If credit unions need more evidence about the importance of offering mobile banking, another study concludes that consumers want it all--in the palms of their hands.

Consumers expect strikingly similar mobile and technology-powered experiences from financial institutions and businesses, and their expectations are fueled by skyrocketing smartphone use, according to a new study from Atlanta-based First Data.

"They expect a mobile banking app to be as easy to use as shopping online, for example. And they want to be able to pay for purchases with whatever method is most convenient to them," said First Data's executive summary.
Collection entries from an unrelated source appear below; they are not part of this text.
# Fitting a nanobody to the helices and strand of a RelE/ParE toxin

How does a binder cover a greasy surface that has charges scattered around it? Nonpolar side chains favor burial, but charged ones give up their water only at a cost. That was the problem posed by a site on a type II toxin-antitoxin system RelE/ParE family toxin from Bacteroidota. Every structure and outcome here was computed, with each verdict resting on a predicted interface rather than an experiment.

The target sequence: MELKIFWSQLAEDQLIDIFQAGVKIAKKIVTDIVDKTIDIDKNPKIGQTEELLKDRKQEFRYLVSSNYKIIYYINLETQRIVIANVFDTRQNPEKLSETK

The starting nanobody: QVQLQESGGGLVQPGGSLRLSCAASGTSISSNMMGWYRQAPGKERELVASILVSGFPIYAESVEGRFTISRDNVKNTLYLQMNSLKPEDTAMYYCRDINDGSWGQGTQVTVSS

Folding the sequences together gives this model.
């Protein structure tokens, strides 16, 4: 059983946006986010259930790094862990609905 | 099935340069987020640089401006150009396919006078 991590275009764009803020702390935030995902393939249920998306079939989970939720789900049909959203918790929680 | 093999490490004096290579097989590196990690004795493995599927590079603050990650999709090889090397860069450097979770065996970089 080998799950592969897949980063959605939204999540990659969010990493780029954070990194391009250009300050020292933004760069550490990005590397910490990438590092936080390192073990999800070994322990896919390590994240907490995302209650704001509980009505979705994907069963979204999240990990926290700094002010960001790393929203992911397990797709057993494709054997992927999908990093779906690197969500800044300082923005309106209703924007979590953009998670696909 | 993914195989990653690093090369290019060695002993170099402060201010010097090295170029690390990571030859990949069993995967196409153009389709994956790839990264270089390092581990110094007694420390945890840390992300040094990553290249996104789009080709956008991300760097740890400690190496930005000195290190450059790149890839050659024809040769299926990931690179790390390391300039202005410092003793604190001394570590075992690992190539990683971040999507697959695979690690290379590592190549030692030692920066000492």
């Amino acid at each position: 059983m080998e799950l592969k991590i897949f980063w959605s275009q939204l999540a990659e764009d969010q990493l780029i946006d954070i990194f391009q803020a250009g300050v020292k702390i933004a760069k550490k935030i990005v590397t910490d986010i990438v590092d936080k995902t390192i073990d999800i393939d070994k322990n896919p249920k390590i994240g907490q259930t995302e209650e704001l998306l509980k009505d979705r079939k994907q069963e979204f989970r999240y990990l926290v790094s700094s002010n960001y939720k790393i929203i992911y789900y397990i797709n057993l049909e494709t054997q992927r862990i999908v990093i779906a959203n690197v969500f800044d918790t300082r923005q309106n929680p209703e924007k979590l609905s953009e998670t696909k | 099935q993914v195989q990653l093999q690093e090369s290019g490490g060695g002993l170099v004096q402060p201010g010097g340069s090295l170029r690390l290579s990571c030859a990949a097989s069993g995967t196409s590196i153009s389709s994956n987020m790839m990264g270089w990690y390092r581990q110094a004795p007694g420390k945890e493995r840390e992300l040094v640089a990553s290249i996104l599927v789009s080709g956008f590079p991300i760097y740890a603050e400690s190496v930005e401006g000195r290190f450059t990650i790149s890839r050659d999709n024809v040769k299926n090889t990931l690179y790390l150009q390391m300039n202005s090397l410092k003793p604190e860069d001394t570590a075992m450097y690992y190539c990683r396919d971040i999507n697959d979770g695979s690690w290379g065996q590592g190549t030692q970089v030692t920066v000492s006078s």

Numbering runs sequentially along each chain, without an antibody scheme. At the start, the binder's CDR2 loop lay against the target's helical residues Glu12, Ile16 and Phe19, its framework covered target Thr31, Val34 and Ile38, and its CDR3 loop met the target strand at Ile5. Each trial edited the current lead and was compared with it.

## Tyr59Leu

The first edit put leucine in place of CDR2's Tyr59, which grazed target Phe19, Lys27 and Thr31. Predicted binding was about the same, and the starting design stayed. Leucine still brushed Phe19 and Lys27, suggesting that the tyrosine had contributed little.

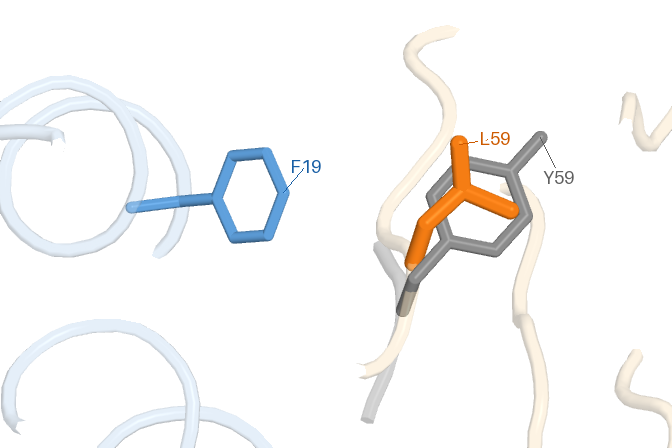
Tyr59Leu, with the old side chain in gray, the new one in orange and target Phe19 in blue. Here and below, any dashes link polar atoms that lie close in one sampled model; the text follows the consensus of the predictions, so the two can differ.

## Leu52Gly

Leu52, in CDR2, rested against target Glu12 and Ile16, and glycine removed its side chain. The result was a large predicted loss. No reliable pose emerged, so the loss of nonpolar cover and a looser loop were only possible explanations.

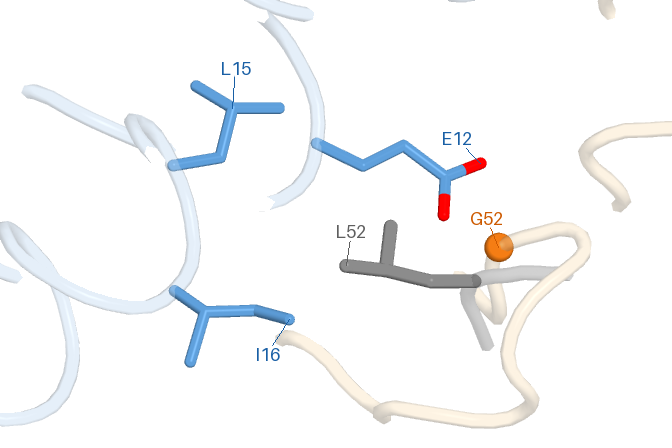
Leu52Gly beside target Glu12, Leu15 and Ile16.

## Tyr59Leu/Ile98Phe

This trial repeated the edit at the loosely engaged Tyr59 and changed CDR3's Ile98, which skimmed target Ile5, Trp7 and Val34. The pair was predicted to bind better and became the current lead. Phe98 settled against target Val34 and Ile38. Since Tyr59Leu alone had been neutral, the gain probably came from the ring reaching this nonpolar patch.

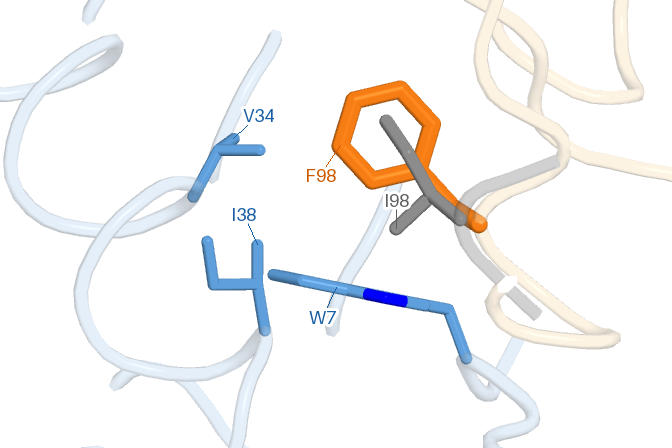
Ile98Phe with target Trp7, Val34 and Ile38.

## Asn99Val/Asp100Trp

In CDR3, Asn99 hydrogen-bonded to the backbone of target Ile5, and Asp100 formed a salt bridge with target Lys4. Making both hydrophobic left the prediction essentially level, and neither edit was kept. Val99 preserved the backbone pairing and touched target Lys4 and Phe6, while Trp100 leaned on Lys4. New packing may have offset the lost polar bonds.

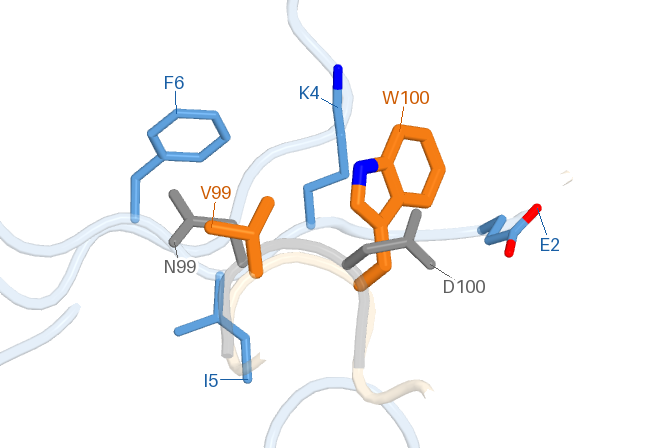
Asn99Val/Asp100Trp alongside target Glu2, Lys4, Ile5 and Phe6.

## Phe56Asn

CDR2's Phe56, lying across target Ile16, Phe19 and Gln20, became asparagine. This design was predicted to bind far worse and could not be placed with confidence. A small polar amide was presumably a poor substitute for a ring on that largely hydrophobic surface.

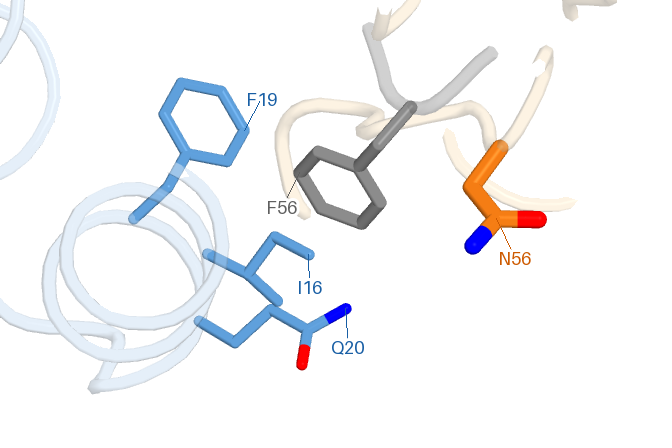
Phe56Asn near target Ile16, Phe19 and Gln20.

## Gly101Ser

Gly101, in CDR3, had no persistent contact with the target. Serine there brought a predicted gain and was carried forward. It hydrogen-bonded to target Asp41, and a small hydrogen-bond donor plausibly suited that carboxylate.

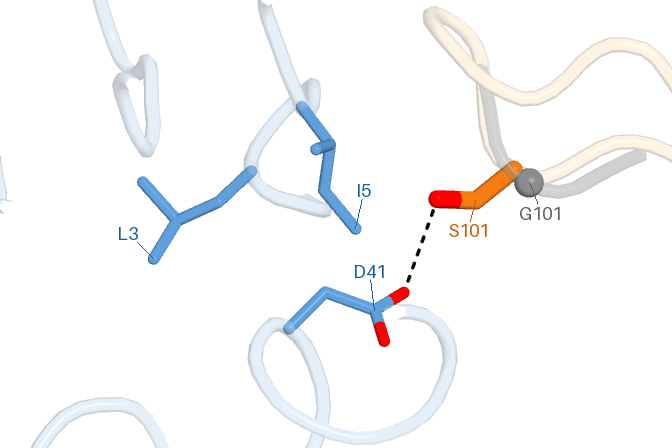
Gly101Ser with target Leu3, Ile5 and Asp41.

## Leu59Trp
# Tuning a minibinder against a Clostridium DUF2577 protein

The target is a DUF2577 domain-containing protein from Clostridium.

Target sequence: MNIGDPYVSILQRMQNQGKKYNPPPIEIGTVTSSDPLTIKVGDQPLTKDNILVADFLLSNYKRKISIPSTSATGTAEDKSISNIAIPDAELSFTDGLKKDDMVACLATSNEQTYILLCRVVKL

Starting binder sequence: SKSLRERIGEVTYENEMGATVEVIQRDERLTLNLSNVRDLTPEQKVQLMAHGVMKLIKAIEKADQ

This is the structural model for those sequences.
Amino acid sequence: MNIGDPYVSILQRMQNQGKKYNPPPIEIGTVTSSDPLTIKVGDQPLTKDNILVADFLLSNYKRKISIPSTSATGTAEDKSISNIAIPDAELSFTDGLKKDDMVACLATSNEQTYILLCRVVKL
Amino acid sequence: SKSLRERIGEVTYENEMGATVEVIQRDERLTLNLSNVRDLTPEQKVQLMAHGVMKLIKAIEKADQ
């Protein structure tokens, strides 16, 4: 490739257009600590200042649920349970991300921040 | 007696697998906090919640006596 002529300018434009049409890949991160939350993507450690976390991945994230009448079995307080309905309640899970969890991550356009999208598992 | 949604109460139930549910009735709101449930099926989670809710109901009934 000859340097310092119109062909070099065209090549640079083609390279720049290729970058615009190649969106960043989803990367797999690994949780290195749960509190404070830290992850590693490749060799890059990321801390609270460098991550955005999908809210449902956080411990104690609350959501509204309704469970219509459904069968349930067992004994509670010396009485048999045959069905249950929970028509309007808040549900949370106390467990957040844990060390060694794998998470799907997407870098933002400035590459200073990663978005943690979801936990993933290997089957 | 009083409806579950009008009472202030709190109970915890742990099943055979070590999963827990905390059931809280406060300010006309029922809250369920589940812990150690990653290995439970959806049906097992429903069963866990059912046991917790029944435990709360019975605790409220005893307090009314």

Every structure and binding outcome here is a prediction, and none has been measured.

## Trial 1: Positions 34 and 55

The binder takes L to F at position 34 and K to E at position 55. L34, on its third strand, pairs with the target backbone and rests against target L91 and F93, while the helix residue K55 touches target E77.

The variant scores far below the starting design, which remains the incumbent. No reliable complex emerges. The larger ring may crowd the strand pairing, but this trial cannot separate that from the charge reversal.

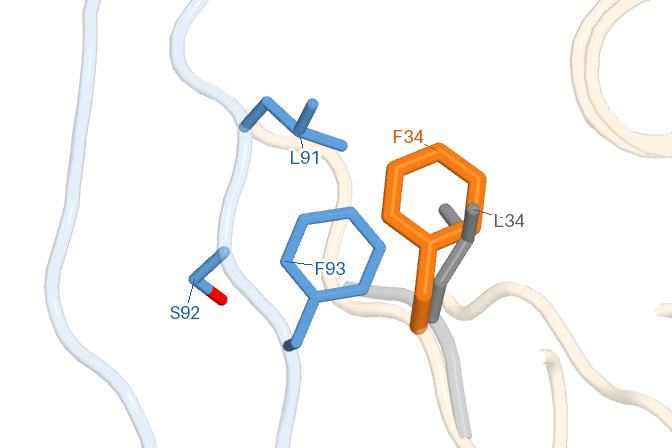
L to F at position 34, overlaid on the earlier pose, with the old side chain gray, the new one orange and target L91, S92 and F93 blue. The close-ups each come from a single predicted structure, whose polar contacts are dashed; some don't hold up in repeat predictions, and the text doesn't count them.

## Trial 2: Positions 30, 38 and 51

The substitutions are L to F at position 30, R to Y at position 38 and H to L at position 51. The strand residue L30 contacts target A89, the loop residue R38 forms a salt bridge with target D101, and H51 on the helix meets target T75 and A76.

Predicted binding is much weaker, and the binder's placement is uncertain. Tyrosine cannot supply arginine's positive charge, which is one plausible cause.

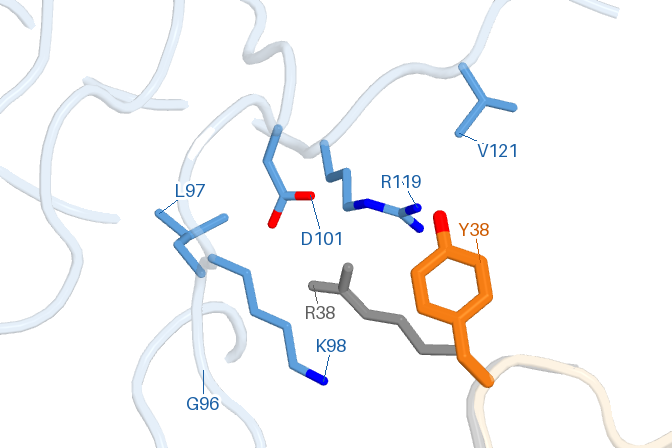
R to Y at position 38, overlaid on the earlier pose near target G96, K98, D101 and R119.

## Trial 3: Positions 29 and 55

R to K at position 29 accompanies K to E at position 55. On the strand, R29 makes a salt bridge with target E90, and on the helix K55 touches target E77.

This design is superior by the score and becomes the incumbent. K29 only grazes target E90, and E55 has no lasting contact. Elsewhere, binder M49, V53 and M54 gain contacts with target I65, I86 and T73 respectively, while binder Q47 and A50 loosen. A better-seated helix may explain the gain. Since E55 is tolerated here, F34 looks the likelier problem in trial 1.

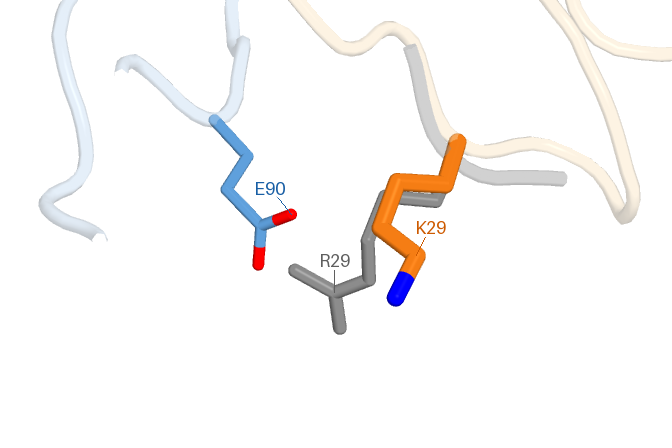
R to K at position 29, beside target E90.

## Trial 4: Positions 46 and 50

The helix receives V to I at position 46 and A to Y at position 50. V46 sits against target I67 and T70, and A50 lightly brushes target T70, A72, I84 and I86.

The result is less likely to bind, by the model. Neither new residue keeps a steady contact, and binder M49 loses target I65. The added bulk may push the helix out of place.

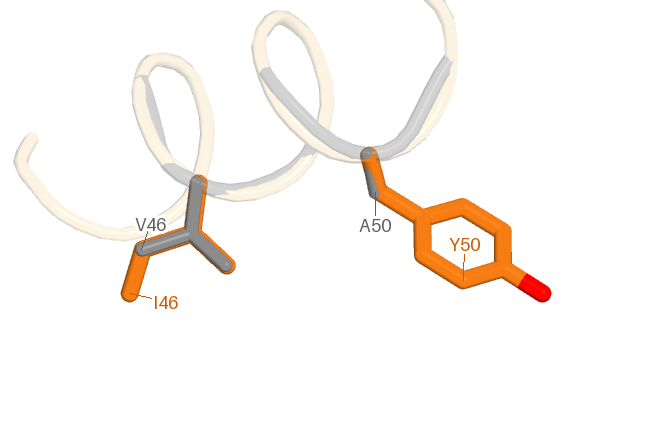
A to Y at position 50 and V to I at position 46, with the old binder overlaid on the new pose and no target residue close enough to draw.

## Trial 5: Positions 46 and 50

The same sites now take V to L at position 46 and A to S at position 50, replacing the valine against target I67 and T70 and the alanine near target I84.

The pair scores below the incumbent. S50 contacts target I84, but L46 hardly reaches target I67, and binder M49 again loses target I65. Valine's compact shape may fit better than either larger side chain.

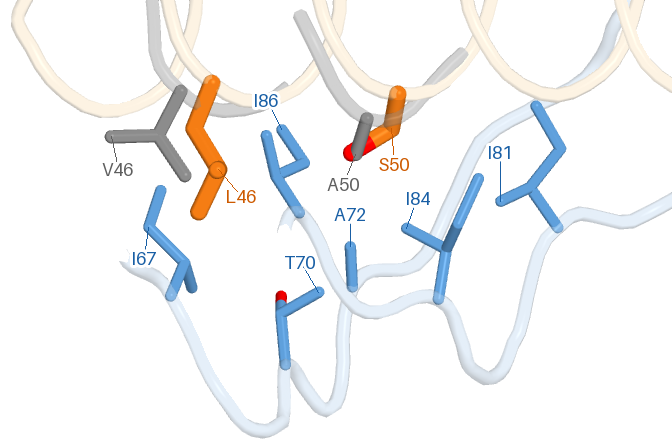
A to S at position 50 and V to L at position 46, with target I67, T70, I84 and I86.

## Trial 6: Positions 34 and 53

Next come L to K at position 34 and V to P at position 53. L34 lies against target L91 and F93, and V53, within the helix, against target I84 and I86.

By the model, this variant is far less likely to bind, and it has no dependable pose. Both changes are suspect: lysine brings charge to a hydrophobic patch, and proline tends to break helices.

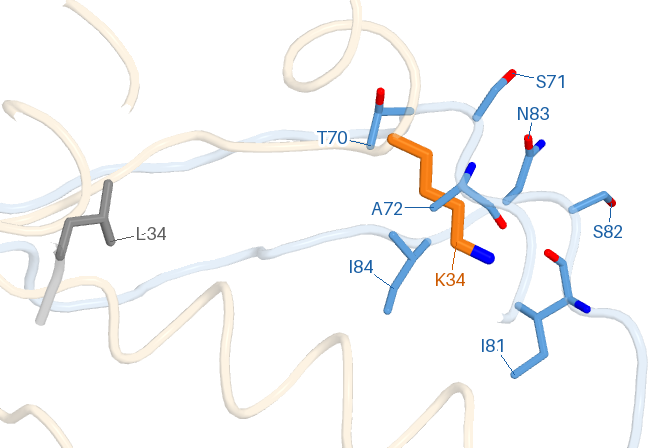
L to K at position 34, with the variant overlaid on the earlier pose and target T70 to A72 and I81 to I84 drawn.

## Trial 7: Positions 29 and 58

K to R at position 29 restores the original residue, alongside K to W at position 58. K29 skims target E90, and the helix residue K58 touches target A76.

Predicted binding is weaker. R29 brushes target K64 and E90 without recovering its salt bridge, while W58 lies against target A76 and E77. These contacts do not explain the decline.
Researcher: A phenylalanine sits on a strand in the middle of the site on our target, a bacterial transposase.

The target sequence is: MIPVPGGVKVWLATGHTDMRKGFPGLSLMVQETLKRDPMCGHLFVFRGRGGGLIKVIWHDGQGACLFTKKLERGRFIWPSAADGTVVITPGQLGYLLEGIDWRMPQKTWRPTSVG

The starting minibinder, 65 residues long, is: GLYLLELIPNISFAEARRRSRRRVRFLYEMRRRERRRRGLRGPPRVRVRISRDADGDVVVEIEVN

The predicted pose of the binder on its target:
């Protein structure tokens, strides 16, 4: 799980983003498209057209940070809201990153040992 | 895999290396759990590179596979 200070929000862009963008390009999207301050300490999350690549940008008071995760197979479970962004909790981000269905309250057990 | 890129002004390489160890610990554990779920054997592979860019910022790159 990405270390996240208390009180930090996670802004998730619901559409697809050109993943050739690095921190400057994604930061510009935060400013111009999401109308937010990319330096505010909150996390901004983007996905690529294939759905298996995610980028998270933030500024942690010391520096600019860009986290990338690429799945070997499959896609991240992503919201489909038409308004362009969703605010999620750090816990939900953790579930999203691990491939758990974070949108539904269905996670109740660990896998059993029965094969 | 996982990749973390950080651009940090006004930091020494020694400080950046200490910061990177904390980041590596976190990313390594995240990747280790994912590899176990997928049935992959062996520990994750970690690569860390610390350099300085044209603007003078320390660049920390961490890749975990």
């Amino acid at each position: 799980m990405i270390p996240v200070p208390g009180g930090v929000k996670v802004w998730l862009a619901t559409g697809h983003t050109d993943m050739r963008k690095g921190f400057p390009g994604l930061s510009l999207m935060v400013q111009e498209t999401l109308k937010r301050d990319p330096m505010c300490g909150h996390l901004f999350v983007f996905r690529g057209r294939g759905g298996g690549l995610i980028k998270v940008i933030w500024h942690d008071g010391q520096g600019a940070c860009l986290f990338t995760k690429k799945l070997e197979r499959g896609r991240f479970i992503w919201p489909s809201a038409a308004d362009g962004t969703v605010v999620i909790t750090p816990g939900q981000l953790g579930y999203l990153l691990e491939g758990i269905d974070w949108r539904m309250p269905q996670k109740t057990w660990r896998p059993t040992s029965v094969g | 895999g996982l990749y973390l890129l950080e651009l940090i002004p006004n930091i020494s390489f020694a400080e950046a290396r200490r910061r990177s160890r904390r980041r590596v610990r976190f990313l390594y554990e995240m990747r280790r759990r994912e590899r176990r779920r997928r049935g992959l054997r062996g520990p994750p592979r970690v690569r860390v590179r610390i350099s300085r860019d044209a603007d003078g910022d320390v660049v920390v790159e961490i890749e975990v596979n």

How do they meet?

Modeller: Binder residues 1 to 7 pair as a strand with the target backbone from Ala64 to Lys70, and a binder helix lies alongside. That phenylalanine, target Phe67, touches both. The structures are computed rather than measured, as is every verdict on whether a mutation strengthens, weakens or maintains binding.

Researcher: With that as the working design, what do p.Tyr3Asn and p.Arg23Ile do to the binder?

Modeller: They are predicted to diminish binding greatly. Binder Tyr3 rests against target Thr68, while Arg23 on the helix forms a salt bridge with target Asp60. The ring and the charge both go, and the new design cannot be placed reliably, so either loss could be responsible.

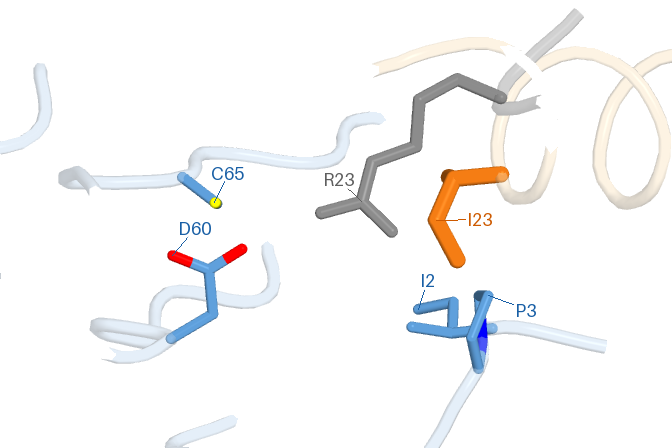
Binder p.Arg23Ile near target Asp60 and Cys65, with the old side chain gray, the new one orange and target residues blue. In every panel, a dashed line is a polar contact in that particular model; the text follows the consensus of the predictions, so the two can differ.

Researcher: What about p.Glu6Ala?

Consumers expect three features in their Web-based shopping, payments, banking, and money management, the study found:

  • Seamlessness and control--the ability to connect related activities and move among multiple channels, both online and off, and from device to device.  This produces a simpler, more intuitive experience than previous payments and financial services experiences. About 71% of those surveyed expect real-time access to their financial accounts, rating this eight, nine or 10 on a 10-point scale. In the U.S., 76% had this expectation, one of the highest levels among countries in the survey. Nearly half said they would stop using a technology immediately if it was not intuitive, easy, and straightforward.
  • Tailored and personalized experiences. Consumers expect businesses they interact with to know them. They demand a tailored experience using information businesses have collected about them to their benefit. Roughly 58% expect their financial institution to do a better job in considering their individual circumstances. Nearly half want businesses to get better at targeting ads and offers to them.
  • Social and sharing.  Technology has changed how communication between businesses and consumers functions, shifting from top-down to peer-to-peer and even bottom-up. Social media and user-generated online content have increased consumers' span of influence. Half of global consumers surveyed post reviews online, more than half consult social media before making a purchase, and about half prefer working with companies that are smart about social media and technology.

What does this mean for credit unions? Credit unions pride themselves on how well they know and serve their members, but these findings suggest they must translate this knowledge into their real-time technology to be effective under the evolving expectations for personalized service, said the Credit Union National Association (CUNA).  Fostering service excellence is one of three components driving credit unions' national campaign, Unite for Good, which strives to achieve CUNA's strategic vision for credit unions, where "Americans choose credit unions as their best financial institution.

"When we talk about evolving consumer expectations, what we're really talking about is an expectation of higher levels of service and a drive toward simplicity, with the consumer at the center of it all," said Larry Drury, chief marketing officer at First Data.

"Much of this change in expectations is driven by the proliferation of smartphones, which have fundamentally altered how consumers around the world go about their daily lives. Understanding this impact on consumer behavior has profound implications for doing business today," Drury added.

First Data's online study surveyed nearly 4,000 consumers who had a bank account and either a debit or credit card in 10 markets, including the U.S.